TASK OBJECTIVE: Search the material for the string "that", then show every line where it turns up.

.....

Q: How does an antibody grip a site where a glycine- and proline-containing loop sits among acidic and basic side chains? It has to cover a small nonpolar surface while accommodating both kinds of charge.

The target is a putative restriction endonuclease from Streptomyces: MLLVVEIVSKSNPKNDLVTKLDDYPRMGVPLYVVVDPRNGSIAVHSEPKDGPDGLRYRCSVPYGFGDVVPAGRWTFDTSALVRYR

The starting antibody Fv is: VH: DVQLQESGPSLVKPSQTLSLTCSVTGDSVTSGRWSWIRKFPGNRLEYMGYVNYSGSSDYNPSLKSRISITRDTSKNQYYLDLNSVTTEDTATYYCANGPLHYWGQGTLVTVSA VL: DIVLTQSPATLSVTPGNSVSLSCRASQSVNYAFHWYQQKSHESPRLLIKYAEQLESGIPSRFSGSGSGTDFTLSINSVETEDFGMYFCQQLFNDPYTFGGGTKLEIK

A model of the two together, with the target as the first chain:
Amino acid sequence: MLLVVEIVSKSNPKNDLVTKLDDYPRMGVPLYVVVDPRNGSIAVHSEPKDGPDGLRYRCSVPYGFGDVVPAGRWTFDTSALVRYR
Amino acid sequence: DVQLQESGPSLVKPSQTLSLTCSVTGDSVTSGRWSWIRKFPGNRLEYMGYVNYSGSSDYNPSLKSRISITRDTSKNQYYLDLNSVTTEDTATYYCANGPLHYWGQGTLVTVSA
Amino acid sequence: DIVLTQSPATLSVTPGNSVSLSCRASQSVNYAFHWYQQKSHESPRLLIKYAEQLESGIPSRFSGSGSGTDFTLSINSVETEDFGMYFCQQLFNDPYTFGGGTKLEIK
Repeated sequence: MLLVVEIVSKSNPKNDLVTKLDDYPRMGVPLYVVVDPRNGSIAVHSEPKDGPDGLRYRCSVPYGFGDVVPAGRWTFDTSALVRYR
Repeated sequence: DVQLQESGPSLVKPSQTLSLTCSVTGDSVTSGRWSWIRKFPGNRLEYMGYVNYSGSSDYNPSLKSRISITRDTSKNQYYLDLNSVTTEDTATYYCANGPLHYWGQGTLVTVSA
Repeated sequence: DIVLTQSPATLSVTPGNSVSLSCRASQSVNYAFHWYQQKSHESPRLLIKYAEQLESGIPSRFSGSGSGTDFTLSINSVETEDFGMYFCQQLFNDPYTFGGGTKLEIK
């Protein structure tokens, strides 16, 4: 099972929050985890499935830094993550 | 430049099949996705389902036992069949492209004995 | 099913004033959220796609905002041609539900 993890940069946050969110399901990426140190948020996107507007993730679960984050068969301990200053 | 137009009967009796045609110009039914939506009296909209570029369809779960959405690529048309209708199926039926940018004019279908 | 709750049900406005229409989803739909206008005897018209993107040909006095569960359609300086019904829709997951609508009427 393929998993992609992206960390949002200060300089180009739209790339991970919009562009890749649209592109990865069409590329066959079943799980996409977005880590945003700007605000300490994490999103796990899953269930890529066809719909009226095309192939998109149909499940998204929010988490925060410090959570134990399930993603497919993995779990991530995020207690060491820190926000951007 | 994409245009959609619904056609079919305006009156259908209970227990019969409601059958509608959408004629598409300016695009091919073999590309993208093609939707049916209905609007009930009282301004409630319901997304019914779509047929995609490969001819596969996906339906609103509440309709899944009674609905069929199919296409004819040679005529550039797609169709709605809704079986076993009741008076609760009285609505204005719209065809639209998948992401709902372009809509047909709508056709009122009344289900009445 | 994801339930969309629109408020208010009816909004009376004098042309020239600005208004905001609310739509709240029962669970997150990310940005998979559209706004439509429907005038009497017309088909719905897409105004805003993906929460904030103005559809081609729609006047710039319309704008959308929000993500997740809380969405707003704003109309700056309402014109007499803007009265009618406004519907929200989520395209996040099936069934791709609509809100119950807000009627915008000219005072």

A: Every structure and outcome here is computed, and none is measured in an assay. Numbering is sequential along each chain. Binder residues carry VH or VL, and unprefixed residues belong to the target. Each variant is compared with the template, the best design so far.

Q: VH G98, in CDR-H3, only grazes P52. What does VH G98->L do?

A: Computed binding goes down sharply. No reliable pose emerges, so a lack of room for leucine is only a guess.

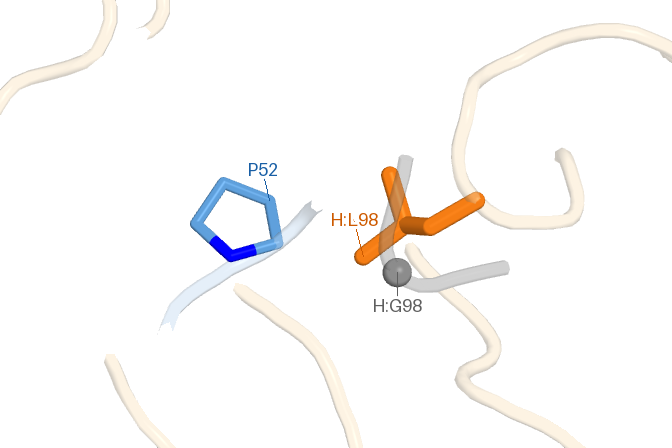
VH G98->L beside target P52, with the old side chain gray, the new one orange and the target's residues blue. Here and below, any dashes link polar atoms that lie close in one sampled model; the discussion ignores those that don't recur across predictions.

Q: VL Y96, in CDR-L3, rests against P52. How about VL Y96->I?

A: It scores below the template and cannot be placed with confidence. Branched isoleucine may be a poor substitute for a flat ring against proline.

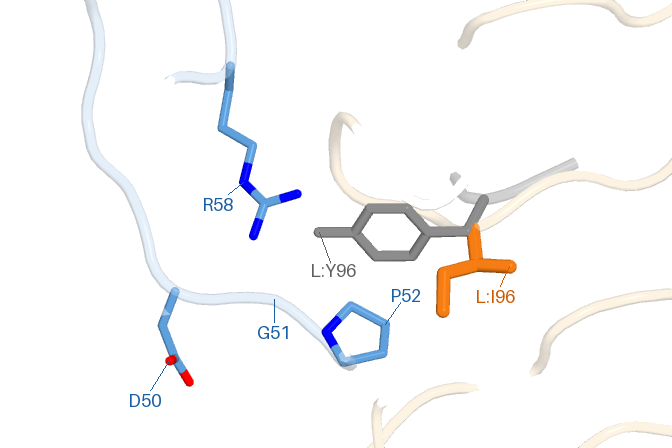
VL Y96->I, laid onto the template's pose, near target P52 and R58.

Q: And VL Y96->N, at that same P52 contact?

.....

TASK SOLUTION:
VH G98->L beside target P52, with the old side chain gray, the new one orange and the target's residues blue. Here and below, any dashes link polar atoms that lie close in one sampled model; the discussion ignores those that don't recur across predictions.
Q: And VL Y96->N, at that same P52 contact?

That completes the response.